Dipping back into the past

Learning to write with a quill pen at the Rare Book Summer School at the University of Otago...
Learning to write with a quill pen at the Rare Book Summer School at the University of Otago yesterday are Sienna Latham, of Wellington, and Yu Lee An, of Sydney. Photo by Linda Robertson.
The hand of William Shakespeare came back to life in Dunedin yesterday. A rare book palaeography, or handwriting, course at the University of Otago Summer School this week has been teaching students how to write like the bard.

As part of the course, students have been learning to write with quill pens, made from goose wing feathers.
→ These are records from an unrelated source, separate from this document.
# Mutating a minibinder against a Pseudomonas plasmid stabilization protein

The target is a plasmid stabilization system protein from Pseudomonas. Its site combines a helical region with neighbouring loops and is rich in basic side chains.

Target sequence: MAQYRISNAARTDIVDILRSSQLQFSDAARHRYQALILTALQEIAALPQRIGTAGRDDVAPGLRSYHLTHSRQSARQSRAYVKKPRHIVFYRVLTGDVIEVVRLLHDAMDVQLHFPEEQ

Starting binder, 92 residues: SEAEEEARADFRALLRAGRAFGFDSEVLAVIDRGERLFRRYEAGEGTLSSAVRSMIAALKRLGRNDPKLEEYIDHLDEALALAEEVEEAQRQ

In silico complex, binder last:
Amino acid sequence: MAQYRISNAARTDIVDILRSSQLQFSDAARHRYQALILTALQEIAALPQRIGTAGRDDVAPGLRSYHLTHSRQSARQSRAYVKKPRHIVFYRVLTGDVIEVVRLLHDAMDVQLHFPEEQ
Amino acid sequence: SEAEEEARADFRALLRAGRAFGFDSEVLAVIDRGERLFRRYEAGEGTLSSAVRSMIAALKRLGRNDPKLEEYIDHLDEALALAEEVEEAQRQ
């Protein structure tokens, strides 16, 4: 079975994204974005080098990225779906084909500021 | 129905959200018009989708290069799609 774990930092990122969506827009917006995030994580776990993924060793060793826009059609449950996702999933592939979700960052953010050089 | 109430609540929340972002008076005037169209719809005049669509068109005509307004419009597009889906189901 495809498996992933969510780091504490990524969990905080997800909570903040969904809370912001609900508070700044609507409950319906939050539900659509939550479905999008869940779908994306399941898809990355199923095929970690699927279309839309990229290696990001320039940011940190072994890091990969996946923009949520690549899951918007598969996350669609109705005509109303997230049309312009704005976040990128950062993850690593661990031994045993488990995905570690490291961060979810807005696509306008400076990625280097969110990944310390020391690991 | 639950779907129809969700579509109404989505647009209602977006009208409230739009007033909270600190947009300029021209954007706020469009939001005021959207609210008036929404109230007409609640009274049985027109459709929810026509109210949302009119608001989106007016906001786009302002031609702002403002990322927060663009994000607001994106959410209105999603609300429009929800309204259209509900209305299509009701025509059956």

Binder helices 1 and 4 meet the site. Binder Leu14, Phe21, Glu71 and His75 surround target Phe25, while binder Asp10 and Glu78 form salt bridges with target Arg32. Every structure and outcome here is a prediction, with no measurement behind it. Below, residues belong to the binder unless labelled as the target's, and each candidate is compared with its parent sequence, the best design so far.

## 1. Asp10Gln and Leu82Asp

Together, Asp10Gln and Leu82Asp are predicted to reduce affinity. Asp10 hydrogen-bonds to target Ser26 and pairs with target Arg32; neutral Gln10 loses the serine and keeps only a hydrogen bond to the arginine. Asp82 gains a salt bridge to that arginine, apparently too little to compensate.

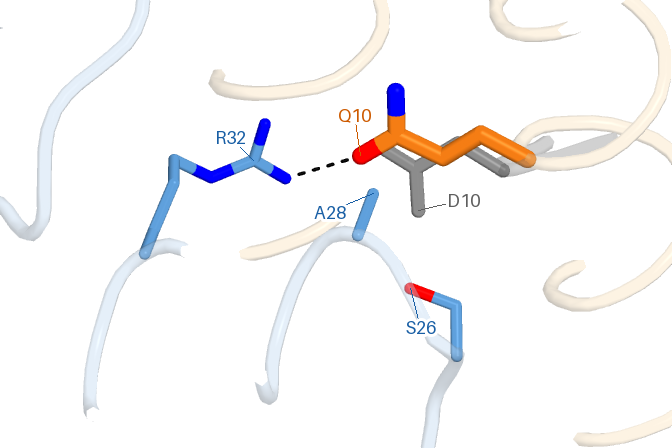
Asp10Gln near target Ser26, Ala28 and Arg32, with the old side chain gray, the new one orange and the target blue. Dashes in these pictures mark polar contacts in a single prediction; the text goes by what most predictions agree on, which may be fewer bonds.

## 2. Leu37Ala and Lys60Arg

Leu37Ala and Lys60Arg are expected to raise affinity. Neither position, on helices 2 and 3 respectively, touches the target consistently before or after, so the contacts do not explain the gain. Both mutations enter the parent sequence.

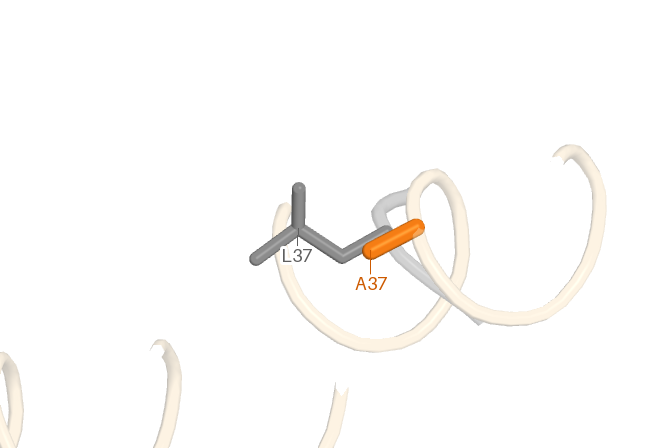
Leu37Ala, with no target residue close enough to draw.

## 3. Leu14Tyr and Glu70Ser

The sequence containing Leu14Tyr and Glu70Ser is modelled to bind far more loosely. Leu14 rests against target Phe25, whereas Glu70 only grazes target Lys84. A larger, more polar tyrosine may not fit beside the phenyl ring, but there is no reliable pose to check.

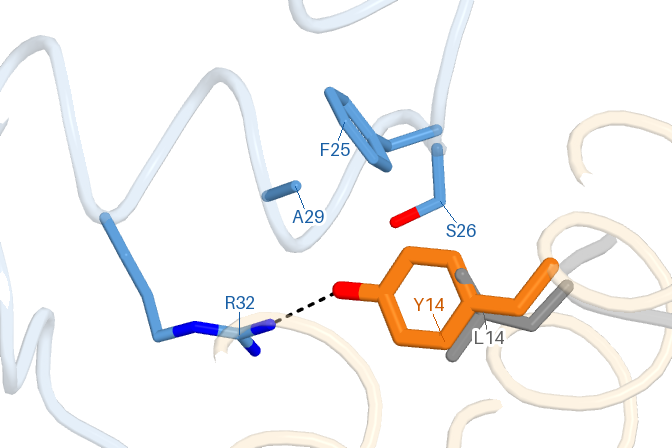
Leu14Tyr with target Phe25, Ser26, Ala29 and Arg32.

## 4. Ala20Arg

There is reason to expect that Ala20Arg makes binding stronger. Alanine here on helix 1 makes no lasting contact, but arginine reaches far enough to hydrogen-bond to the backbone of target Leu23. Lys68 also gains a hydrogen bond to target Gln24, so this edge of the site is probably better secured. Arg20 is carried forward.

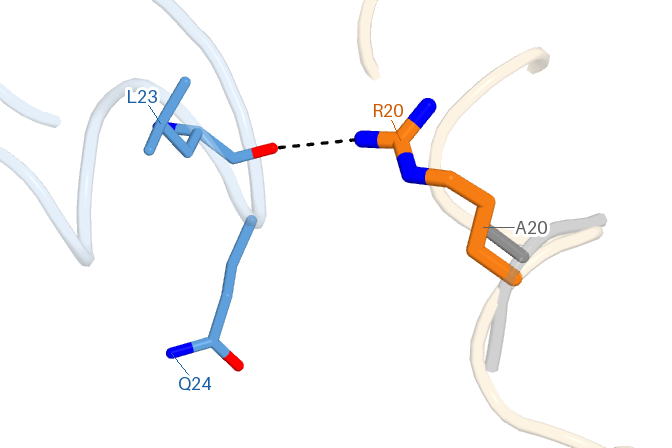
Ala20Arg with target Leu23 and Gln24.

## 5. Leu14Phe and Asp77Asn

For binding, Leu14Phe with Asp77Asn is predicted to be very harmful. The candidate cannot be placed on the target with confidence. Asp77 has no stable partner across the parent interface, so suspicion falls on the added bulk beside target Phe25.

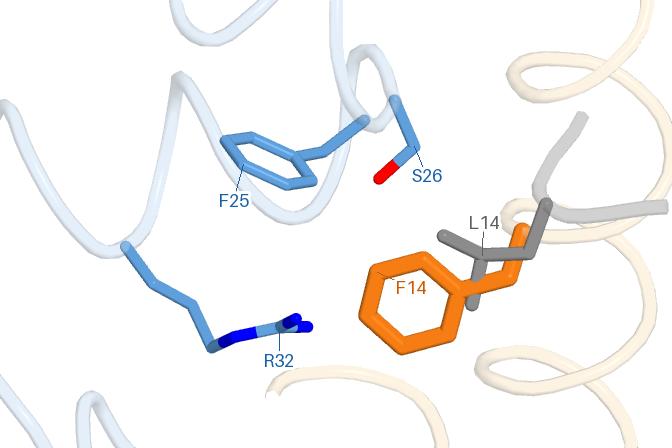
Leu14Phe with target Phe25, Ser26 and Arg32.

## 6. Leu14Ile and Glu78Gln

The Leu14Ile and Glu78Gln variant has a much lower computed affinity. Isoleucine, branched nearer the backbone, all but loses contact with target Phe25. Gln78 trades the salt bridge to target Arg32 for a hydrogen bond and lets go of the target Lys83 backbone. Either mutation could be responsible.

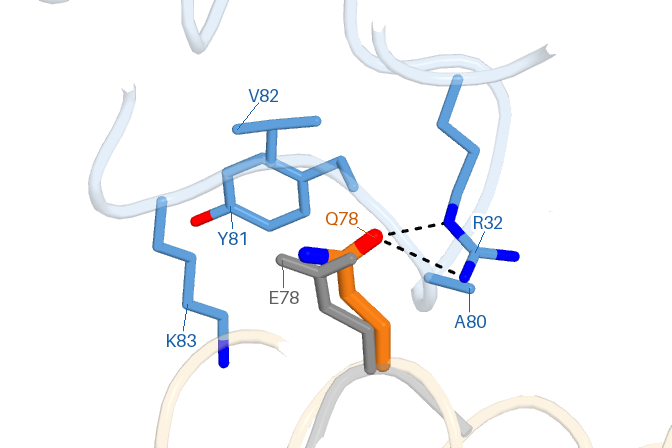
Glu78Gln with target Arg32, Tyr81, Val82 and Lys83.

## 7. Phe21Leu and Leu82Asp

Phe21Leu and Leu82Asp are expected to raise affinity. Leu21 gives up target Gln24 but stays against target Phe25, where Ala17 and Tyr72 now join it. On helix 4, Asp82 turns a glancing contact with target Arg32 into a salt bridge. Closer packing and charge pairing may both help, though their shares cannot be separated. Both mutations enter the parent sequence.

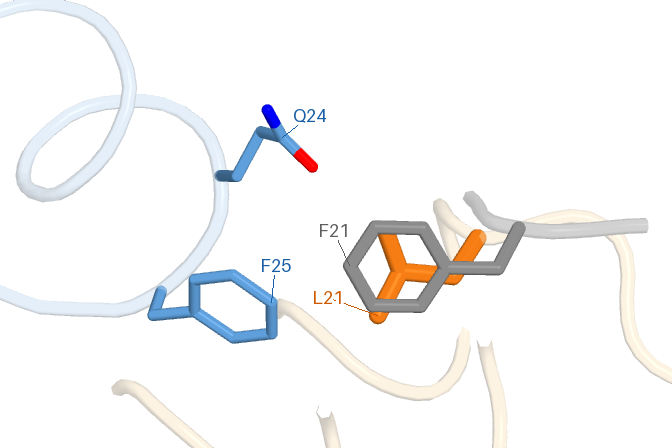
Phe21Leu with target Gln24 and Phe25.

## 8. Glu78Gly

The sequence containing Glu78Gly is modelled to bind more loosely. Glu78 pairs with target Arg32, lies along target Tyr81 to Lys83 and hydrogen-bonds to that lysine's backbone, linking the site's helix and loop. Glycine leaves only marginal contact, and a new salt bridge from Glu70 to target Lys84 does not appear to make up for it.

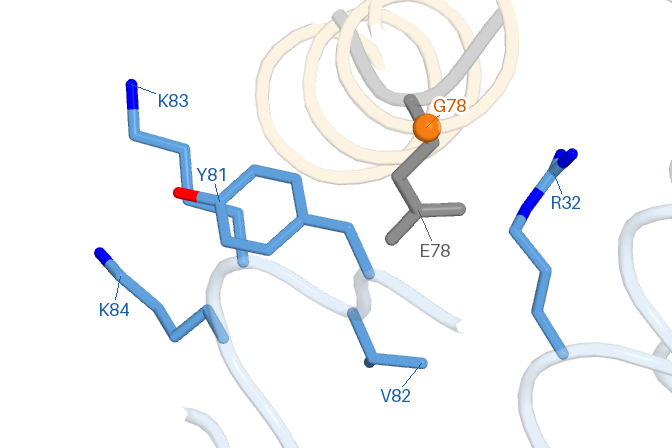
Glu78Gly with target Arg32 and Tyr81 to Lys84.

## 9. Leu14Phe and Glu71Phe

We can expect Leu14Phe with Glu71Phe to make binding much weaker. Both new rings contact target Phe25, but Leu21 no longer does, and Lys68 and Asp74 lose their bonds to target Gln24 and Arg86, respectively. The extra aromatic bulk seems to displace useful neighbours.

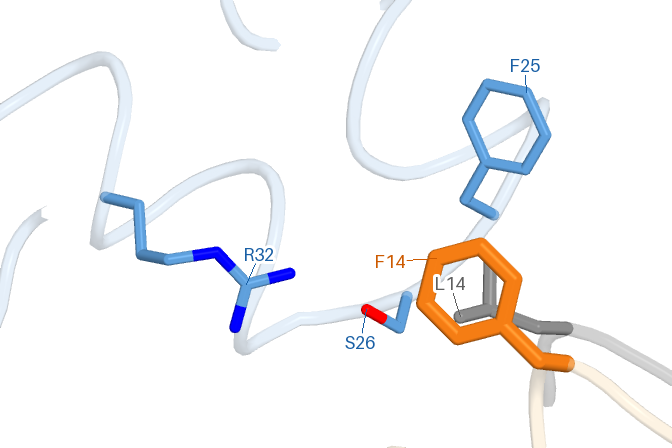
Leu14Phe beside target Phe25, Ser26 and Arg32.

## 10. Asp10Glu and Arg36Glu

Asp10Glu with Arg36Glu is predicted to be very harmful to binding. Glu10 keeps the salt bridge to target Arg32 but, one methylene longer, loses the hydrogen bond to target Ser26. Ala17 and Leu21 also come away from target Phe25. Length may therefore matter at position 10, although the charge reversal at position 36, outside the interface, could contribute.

''The course is about how to read the handwriting of Shakespeare's time, which was called `secretary hand','' tutor Dr Heather Wolfe said. Dr Wolfe is curator of manuscripts at the Folger Shakespeare Library, in Washington DC.

''All the manuscripts we are using are 400 years old, or older. It is difficult to learn to read this handwriting, because the letter forms are so different. Half the challenge is forgetting the modern alphabet and learning a new system of spelling other strange and unfamiliar forms,'' she said.

Students came from as far afield as Australia for the course.

''I'm doing it because I want to be a rare books librarian,'' Yu Lee An, of Sydney, said.

The rare book course finishes tomorrow.